Pesaba la influencia de don Pedro Mortera, por hacienda y méritos personales de éste, sobre media comarca, es decir, tanto como la de don Juan de Prezanes y sus auxiliares juntos; pero, hombre sesudo y de buen temple, veía con honda pesadumbre el uso que hacía su amigo de las huestes que por necesidad le seguían al combate, y a qué móviles obedecía, y ociosos fueron cuantos esfuerzos se tantearon para obligarle a él a que tomara parte en las batallas que iban poco a poco desorganizando y corrompiendo la comarca.

-Contigo -decía el testarudo labrador a don Juan de Prezanes-, contigo y para hacer el bien de este pueblo, cuando quieras y adonde quieras. Con esos vividores intrigantes, que te están chupando hasta la honra, jamás.

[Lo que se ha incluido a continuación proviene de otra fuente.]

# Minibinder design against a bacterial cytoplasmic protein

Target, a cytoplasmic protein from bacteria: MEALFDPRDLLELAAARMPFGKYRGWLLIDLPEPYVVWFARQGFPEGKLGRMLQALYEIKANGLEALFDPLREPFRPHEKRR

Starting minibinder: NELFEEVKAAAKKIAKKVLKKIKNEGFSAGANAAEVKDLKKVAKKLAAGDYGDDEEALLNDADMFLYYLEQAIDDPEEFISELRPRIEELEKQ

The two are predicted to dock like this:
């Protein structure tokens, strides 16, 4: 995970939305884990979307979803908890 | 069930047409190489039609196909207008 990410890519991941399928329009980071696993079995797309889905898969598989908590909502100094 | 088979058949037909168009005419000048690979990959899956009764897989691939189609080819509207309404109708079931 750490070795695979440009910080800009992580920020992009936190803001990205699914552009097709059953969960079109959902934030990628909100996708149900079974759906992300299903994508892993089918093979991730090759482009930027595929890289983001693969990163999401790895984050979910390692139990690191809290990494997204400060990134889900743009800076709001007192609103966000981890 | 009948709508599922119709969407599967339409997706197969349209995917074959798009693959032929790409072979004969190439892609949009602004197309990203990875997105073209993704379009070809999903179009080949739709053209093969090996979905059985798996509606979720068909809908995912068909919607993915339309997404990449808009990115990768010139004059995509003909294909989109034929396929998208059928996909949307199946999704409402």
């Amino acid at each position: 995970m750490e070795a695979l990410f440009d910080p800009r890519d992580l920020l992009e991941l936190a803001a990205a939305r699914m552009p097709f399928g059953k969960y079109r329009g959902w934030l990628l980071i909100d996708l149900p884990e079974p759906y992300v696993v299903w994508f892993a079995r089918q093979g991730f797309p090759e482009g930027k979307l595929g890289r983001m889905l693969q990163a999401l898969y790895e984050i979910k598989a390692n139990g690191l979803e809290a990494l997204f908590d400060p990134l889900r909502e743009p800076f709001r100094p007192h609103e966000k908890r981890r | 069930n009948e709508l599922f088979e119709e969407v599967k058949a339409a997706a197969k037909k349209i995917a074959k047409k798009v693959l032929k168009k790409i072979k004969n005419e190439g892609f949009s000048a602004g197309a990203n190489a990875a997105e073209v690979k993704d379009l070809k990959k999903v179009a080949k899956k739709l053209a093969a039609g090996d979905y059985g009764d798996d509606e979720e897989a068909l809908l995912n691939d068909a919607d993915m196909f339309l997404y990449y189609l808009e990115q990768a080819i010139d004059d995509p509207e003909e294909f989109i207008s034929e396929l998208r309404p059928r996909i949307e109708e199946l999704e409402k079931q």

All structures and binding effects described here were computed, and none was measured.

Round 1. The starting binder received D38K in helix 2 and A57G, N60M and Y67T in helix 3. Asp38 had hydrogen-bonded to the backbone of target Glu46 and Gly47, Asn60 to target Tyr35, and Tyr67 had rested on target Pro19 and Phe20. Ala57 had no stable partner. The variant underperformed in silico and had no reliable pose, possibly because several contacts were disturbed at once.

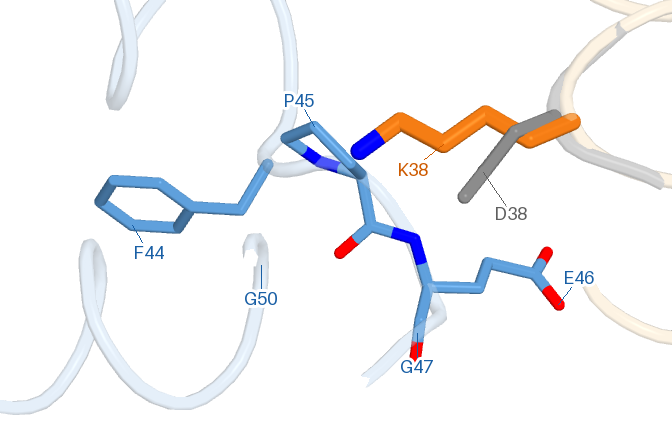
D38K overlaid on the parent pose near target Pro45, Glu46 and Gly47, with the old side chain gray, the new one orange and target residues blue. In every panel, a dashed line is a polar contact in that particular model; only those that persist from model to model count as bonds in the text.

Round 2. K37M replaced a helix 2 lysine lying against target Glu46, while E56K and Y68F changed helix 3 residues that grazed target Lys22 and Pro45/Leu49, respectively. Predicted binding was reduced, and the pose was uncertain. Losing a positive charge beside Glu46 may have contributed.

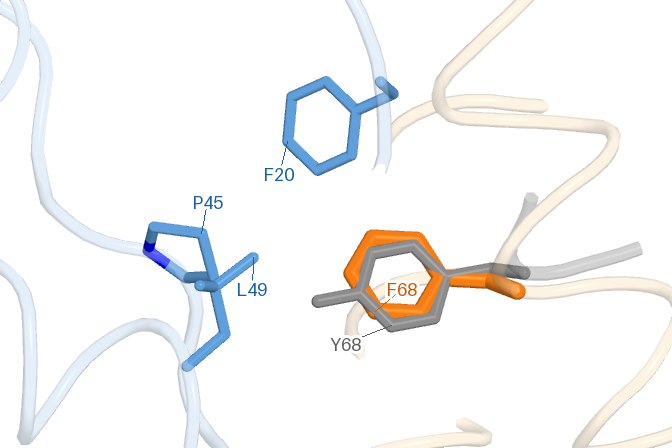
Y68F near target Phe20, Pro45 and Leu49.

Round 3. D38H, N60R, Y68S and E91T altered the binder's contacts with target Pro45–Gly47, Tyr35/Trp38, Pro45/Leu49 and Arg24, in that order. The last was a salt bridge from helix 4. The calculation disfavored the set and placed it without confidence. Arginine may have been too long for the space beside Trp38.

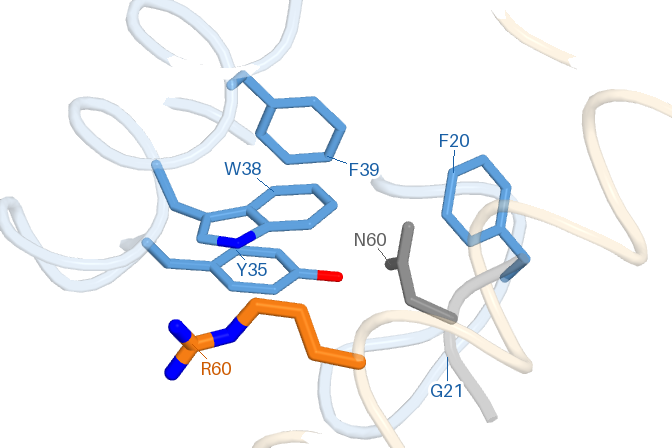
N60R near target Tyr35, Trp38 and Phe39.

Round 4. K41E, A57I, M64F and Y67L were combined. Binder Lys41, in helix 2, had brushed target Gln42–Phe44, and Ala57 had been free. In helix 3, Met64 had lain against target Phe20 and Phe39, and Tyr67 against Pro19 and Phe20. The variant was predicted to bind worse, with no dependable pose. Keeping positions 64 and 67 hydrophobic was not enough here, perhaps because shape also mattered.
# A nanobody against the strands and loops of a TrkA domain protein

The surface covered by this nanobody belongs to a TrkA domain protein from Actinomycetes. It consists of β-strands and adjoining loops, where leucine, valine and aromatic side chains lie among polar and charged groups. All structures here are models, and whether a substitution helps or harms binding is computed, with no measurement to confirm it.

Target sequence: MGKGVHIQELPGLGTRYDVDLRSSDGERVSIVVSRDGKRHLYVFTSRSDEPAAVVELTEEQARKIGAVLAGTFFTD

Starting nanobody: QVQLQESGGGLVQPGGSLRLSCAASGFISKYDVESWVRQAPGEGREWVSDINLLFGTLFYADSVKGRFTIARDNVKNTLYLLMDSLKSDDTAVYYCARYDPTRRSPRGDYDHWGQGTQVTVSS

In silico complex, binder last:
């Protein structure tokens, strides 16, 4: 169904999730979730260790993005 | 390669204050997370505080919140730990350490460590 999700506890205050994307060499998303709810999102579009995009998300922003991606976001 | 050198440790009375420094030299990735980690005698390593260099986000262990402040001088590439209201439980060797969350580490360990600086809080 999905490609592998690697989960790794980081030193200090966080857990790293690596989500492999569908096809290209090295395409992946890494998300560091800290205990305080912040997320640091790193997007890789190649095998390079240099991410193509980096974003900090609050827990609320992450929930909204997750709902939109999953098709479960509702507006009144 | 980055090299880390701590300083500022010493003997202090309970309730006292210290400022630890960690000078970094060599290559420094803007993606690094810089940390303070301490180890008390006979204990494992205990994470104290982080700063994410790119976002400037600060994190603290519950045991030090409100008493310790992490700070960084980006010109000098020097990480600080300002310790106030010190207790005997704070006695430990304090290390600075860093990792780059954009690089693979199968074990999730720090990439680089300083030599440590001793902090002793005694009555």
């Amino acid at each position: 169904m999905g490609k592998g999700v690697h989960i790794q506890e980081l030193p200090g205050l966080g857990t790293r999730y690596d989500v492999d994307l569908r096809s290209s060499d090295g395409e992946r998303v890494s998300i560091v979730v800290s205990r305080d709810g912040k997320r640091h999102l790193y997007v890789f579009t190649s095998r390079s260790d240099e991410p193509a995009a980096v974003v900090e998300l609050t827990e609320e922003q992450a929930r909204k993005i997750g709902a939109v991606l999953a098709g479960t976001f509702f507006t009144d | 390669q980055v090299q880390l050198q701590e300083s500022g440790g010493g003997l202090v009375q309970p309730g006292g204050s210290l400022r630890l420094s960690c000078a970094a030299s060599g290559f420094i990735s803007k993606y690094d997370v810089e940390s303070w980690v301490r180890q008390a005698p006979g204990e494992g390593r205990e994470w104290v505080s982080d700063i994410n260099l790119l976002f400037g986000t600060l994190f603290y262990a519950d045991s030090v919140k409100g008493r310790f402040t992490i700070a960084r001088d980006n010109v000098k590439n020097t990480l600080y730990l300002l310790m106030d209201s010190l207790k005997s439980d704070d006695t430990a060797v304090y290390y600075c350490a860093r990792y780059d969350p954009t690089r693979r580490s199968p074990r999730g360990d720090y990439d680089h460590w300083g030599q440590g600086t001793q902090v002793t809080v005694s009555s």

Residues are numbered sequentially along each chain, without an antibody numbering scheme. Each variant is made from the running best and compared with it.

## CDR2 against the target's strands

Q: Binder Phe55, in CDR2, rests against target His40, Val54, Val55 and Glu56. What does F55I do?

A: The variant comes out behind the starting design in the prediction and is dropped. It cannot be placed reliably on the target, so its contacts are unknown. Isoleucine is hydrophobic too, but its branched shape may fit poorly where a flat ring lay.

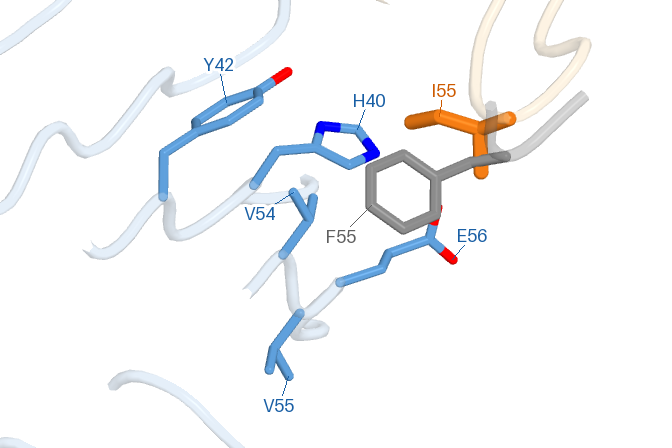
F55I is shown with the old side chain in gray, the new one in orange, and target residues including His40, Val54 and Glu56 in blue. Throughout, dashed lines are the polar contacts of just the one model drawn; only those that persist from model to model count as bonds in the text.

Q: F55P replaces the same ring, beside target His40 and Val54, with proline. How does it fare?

Entre los llamados «vividores intrigantes» contaba don Pedro Mortera a un señor de la villa, que había sido siempre muy amigo suyo; el cual señor, por hinchazones de vanidad, no tuvo reparo en ser allí delegado perpetuo de todos los poderes para sostener, de cualquier modo, la causa de los que le servían en tres leguas a la redonda, por lo que don Pedro Mortera no quiso más tratos con él, pues creía, y con fundamento, que son peores que los tunos sus cómplices y encubridores.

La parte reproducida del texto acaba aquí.